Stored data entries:
***

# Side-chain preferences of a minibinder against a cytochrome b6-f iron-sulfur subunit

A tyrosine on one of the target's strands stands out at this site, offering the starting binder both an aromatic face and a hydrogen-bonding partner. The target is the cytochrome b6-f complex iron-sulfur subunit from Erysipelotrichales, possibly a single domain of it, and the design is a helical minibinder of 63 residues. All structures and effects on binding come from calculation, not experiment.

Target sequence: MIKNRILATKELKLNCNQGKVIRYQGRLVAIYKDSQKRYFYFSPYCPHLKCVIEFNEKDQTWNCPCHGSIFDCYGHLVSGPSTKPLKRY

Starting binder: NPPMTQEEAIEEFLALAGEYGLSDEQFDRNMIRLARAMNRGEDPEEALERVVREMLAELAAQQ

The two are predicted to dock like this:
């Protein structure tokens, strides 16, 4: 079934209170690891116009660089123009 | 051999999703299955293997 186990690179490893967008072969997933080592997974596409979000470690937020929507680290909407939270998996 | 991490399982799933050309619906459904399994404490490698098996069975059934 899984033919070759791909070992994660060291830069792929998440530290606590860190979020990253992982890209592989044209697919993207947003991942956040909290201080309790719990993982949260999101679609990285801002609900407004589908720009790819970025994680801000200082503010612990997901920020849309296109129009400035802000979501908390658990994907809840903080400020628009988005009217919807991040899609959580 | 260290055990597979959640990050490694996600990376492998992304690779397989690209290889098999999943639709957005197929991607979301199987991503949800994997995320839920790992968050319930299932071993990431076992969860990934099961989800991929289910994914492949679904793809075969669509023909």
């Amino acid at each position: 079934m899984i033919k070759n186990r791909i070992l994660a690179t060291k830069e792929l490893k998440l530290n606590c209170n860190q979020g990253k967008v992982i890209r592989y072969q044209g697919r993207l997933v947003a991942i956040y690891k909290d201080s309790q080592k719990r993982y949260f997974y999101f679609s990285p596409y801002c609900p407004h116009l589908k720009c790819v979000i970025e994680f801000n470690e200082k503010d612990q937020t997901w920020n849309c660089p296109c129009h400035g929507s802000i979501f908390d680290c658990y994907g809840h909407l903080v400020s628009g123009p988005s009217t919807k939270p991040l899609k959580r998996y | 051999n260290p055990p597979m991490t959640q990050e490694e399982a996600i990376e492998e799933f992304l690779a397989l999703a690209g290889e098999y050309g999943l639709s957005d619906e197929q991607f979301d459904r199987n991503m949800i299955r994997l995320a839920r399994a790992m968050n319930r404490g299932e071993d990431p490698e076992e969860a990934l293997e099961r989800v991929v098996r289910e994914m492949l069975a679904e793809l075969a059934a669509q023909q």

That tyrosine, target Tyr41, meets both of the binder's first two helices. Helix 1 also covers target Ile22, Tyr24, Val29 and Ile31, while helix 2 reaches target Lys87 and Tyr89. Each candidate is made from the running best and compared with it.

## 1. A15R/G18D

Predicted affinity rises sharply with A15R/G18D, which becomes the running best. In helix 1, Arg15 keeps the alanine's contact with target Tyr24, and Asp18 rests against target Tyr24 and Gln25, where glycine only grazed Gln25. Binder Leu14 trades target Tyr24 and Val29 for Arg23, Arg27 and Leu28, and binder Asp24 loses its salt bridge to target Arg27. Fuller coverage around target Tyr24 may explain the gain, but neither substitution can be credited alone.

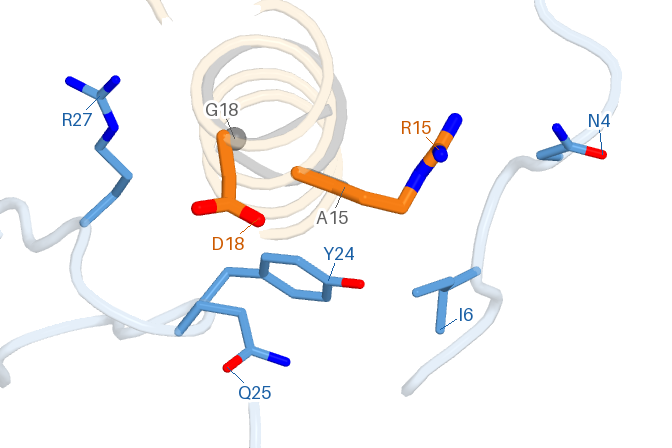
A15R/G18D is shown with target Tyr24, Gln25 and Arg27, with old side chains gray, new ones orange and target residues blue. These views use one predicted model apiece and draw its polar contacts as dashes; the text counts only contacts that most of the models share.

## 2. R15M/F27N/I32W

***

**The problem:** All that should be written out is the stretch of lines above between the one holding "That tyrosine, target" and the one holding "Predicted affinity rises", inclusive, exactly as given.

**Worked solution:**
That tyrosine, target Tyr41, meets both of the binder's first two helices. Helix 1 also covers target Ile22, Tyr24, Val29 and Ile31, while helix 2 reaches target Lys87 and Tyr89. Each candidate is made from the running best and compared with it.

## 1. A15R/G18D

Predicted affinity rises sharply with A15R/G18D, which becomes the running best. In helix 1, Arg15 keeps the alanine's contact with target Tyr24, and Asp18 rests against target Tyr24 and Gln25, where glycine only grazed Gln25. Binder Leu14 trades target Tyr24 and Val29 for Arg23, Arg27 and Leu28, and binder Asp24 loses its salt bridge to target Arg27. Fuller coverage around target Tyr24 may explain the gain, but neither substitution can be credited alone.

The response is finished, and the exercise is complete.